The lint pass should additionally:

  • Enforce the public-repo invariant (HIGH priority): no tracked file may contain any of the following — all are privacy/infrastructure-leak blockers:
    1. a person handle (the filename slug of any protocols/people/ page), or a wikilink whose target lies under the private protocols/ tree (including log/protocols, protocols/experiments, and the bare experiments/-prefixed wikilink alias) or the brainstorming/ tree;
    2. the OS username, or any absolute home or external-mount filesystem path;
    3. references to the private paper-archive project — its name, or its CLI subcommands — anywhere. Papers are cited by DOI only; local full-text resolution lives in the git-ignored CLAUDE.local.md. The exact forbidden token list and the runnable one-line leak-gate are kept in CLAUDE.local.md (so this public file never contains the very strings it forbids).
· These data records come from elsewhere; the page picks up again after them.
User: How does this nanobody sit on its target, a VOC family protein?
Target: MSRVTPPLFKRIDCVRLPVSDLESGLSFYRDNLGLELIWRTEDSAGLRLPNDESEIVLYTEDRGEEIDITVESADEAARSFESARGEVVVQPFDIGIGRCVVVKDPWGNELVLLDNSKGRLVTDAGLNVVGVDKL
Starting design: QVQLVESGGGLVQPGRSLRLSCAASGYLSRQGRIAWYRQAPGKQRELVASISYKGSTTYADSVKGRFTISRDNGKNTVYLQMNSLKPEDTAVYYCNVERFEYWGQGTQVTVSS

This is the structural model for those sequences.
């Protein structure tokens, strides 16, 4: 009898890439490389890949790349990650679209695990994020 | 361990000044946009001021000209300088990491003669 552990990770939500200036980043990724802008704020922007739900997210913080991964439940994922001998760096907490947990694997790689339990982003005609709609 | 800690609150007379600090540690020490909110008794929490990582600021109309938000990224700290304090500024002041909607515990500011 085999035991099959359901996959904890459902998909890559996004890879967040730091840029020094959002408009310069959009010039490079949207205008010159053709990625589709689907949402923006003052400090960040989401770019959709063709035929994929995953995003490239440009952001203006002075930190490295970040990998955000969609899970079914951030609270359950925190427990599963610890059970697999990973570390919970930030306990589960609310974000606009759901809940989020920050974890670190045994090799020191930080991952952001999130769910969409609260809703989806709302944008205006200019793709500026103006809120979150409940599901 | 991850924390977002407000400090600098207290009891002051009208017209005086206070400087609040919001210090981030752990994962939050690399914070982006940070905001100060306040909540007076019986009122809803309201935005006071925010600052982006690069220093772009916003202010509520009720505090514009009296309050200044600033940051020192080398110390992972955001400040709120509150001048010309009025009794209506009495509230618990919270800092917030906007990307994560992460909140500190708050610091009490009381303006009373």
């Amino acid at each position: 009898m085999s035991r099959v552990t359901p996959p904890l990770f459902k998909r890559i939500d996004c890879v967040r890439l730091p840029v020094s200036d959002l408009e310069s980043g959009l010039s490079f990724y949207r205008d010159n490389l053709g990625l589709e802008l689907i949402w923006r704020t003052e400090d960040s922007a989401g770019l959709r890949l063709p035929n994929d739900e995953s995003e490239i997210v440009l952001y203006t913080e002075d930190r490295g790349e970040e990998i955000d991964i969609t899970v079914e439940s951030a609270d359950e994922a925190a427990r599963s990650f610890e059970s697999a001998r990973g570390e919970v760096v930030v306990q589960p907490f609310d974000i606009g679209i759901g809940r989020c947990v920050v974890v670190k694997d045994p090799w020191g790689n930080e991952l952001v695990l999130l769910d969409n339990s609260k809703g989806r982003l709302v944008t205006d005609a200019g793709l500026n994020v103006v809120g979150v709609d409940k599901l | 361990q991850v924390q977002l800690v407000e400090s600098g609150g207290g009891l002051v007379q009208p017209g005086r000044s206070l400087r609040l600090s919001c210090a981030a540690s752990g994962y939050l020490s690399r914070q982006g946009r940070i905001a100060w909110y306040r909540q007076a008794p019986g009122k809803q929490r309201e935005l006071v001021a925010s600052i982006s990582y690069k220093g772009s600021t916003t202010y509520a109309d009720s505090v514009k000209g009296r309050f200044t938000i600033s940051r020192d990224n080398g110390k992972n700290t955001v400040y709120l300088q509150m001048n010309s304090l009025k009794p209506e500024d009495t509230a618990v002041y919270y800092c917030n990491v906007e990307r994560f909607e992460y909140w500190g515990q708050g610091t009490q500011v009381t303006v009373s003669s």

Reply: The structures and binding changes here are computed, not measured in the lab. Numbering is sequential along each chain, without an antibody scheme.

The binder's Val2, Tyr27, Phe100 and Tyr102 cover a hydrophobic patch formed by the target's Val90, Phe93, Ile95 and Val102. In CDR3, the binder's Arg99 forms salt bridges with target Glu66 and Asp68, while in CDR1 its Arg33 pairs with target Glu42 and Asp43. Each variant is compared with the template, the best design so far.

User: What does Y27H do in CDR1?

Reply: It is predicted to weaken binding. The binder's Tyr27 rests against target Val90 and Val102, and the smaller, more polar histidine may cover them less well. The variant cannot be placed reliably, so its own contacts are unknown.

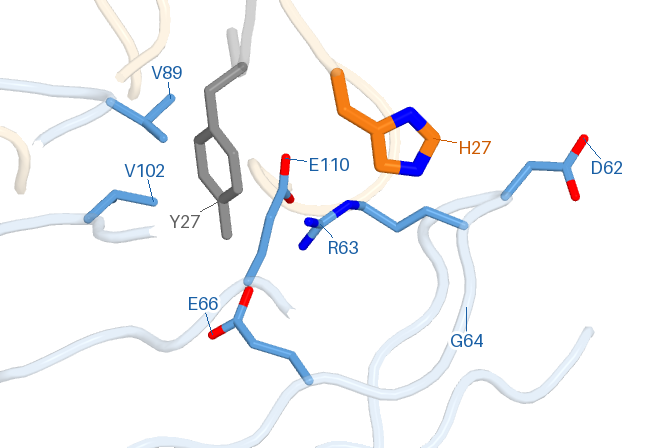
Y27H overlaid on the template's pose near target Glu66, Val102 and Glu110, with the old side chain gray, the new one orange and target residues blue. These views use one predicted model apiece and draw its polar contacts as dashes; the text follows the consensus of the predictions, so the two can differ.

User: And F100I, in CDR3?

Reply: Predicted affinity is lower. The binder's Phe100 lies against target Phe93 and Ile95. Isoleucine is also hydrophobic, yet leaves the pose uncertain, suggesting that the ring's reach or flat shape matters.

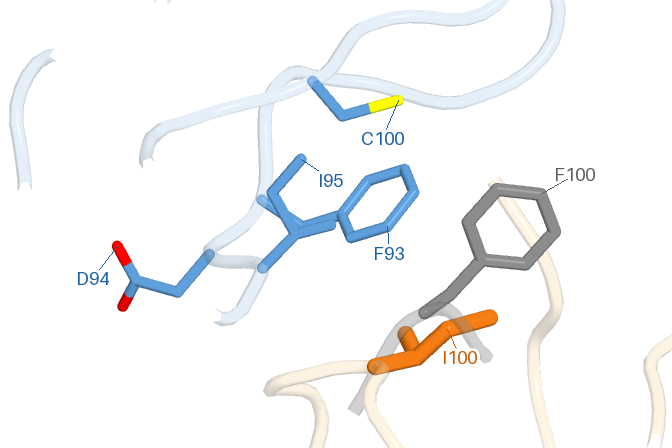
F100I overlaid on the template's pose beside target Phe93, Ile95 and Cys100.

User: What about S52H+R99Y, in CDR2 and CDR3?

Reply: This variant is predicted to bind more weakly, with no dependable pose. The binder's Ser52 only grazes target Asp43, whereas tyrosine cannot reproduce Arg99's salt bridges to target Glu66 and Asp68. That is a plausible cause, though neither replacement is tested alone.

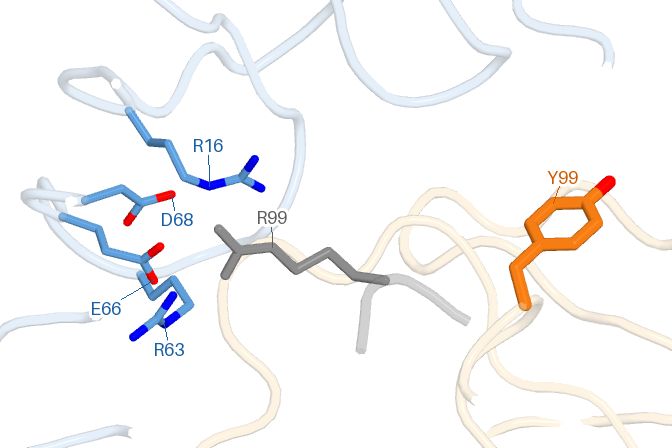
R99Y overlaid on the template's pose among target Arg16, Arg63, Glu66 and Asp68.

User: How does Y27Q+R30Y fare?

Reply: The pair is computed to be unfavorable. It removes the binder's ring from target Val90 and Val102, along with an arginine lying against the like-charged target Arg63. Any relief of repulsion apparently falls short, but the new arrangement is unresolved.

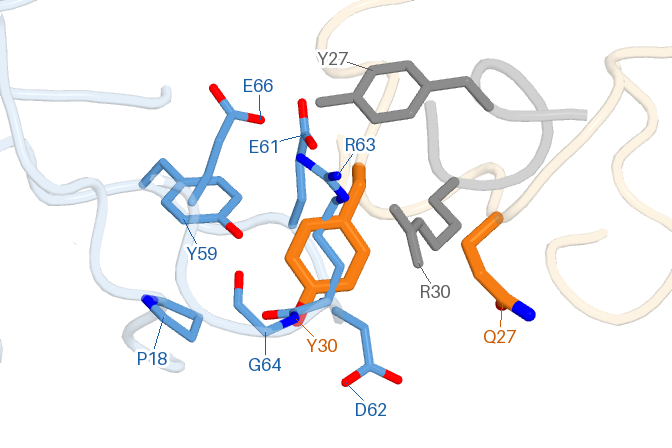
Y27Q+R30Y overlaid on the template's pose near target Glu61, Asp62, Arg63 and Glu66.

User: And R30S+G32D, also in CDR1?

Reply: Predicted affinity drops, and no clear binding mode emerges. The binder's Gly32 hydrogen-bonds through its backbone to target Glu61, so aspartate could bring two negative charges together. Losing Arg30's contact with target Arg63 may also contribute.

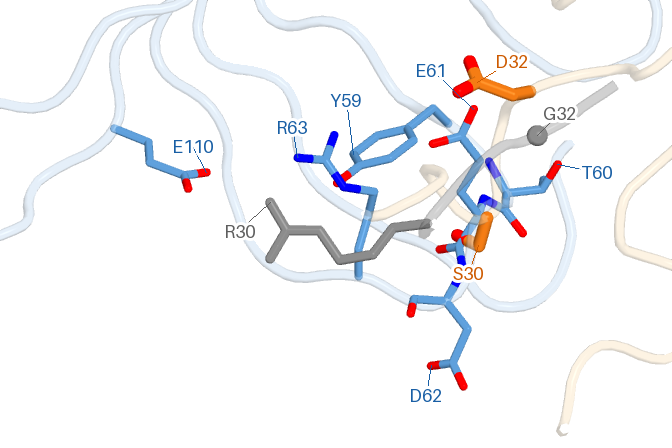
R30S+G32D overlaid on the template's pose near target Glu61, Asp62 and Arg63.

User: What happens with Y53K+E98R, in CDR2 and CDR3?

Run that gate before every commit; it must return nothing. (Structural directory names like protocols/ and brainstorming/ are described in this schema doc and in .gitignore — that is intentional documentation, not a leak.)
  • Flag any wikilink from a research page pointing into protocols/ (one-way discipline violation) — subsumed by the invariant above
  • For type: lab-panel pages, validate that analyte-key naming is consistent across panels for the same subject (so Dataview time-series queries work)
  • Skip the standard “every claim must cite a primary source” check for personal-data claims, but apply it to evidence claims within protocol pages
  • Validate last-updated: is present on every protocols page

SOPs

Standard operating procedures live in sops/. Index:

  • sops/retrieving-papers.md — DOI-based paper resolution (local full-text tooling is private; see CLAUDE.local.md)
  • sops/extracting-evidence.md — what to record from a primary source
  • sops/finding-pathway-data.md — KEGG, Reactome, WikiPathways
  • sops/finding-protein-data.md — UniProt, NCBI Gene, STRING, BioGRID, CAZy
  • sops/finding-compound-data.md — PubChem, DrugBank, ChEMBL, HMDB
  • sops/finding-aging-specific.md — GenAge, AgingAtlas, Open Targets, ClinicalTrials.gov
  • sops/finding-population-evidence.md — IEU OpenGWAS, GWAS Catalog, Mendelian randomization footnote format
  • sops/finding-tissue-expression.md — GTEx v2 API, Human Protein Atlas, Aging Atlas; gtex-aging-correlation: field
  • sops/finding-druggability.md — Open Targets Platform/Genetics, DGIdb v5 GraphQL, PROTACDB; druggability-tier: decision tree
  • sops/integrating-clinical-trials.md — ClinicalTrials.gov v2 API; clinical-trials-active: field; 6-month refresh cadence
  • sops/finding-singlecell-aging.md — Tabula Muris Senis, CellxGene Census, single-cell-aging-signature: field
  • sops/adding-a-claim.md — citation conventions, gap markers
  • sops/writing-hypothesis-pages.md — synthesis-MOC discipline for type: hypothesis pages (Mode A evidence-aggregating vs Mode B conceptual-frame; never duplicate atomic-page truth)
  • sops/personal-tracking.md — device-agnostic guidance on what applied-health data to track and how to structure it; the starting scaffold for “personal” questions when no per-individual protocols/ area exists
  • sops/lint-pass.md — periodic health check protocol

Logging

Append to log.md for major events:

## [YYYY-MM-DD] ingest | <topic>
- added: page/path
- updated: page/path
- gaps surfaced: ...

## [YYYY-MM-DD] lint
- orphans: N
- contradictions: M
- stale claims: ...

This gives the user (and future-you) a chronological audit trail.